Data items:

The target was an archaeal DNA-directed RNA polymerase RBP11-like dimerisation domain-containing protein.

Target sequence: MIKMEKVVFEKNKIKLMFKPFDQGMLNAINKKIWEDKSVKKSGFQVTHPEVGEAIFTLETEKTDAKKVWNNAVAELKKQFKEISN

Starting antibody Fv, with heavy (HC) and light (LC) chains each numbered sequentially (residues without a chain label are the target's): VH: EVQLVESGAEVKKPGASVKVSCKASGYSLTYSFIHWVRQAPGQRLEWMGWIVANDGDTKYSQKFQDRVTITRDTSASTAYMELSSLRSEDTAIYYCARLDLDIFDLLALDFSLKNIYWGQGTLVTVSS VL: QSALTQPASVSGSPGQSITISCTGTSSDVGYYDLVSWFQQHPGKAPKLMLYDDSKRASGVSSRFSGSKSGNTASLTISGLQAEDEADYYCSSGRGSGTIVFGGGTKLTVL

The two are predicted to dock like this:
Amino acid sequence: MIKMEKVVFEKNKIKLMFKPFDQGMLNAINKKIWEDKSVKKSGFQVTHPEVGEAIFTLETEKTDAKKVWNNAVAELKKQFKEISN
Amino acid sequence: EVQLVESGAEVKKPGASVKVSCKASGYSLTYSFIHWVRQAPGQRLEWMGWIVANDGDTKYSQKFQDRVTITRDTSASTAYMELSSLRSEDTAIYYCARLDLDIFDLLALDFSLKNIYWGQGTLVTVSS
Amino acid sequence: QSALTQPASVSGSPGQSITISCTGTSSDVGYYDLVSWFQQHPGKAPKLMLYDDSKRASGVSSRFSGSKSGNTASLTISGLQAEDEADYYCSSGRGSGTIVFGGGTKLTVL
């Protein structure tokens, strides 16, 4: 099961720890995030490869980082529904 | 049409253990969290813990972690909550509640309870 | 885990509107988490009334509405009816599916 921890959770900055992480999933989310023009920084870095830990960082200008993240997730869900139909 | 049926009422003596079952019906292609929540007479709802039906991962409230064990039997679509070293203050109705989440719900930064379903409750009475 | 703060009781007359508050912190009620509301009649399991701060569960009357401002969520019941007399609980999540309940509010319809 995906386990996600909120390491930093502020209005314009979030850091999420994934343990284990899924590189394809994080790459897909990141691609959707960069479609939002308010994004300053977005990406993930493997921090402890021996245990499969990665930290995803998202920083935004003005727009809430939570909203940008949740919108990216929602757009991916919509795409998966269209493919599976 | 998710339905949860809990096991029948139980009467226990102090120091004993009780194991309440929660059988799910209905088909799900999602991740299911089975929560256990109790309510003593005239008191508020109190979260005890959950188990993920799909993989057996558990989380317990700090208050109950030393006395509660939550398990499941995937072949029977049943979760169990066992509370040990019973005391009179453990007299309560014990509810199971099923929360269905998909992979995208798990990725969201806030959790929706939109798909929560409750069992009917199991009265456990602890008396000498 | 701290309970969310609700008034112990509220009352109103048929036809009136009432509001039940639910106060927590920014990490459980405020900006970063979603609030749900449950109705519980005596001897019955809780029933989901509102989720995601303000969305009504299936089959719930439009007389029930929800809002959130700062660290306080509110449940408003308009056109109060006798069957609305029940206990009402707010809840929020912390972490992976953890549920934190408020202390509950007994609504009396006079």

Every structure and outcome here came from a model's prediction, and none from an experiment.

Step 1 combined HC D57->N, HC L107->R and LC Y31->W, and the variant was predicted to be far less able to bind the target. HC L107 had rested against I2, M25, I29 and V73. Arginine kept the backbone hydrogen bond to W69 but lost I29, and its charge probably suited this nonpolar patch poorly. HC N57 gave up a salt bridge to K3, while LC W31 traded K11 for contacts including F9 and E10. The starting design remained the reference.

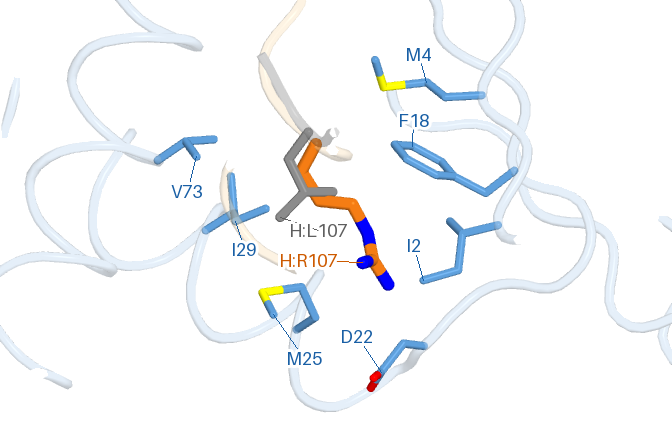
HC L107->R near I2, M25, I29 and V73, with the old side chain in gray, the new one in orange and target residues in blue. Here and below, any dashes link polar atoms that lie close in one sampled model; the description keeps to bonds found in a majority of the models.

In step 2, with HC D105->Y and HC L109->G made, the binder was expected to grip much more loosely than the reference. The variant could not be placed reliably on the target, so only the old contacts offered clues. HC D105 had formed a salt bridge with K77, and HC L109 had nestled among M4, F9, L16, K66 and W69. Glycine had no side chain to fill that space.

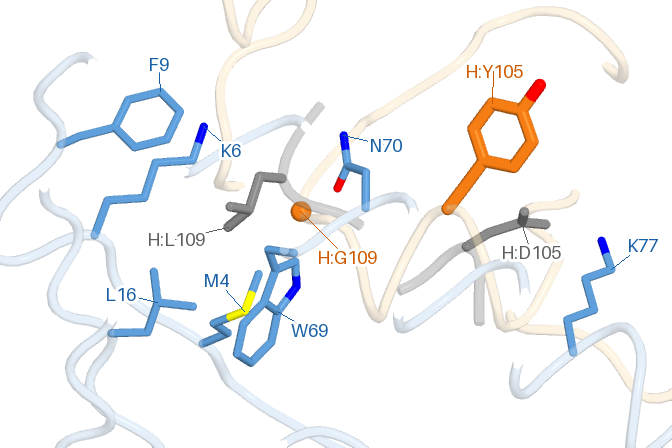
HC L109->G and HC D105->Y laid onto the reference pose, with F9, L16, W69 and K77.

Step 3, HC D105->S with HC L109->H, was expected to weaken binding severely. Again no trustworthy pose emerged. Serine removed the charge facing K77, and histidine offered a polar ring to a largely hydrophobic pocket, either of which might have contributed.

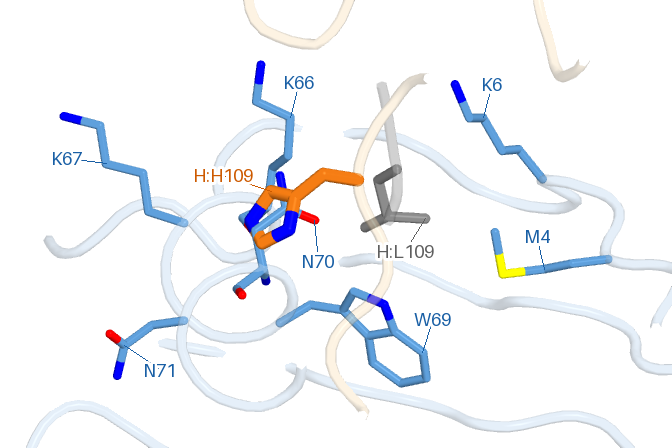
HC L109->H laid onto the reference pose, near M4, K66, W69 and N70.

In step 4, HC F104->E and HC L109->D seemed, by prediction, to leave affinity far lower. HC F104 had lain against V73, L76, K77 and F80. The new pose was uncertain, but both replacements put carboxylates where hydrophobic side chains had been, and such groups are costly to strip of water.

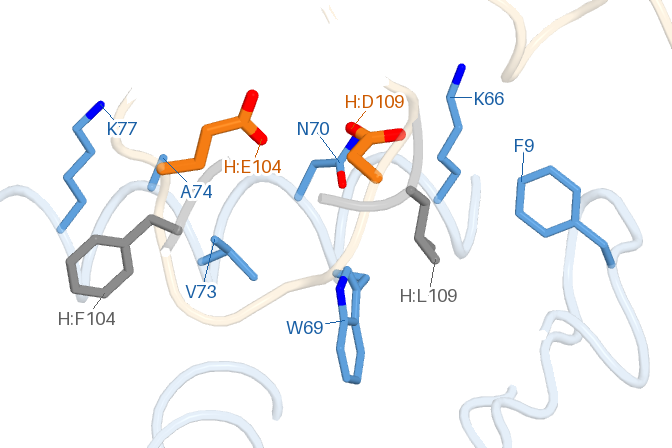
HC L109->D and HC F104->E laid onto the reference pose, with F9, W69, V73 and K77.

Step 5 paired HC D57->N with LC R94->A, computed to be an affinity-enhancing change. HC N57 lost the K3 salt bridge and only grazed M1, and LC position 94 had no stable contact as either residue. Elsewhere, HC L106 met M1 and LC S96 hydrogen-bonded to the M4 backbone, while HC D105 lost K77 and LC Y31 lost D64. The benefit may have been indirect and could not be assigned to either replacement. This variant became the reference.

WORK REQUIRED: Reproduce exactly, with no pictures, the lines above from the one holding "Step 3, HC D105->S" to the one holding "In step 4, HC", inclusive.

ANSWER BOX:
Step 3, HC D105->S with HC L109->H, was expected to weaken binding severely. Again no trustworthy pose emerged. Serine removed the charge facing K77, and histidine offered a polar ring to a largely hydrophobic pocket, either of which might have contributed.

HC L109->H laid onto the reference pose, near M4, K66, W69 and N70.

In step 4, HC F104->E and HC L109->D seemed, by prediction, to leave affinity far lower. HC F104 had lain against V73, L76, K77 and F80. The new pose was uncertain, but both replacements put carboxylates where hydrophobic side chains had been, and such groups are costly to strip of water.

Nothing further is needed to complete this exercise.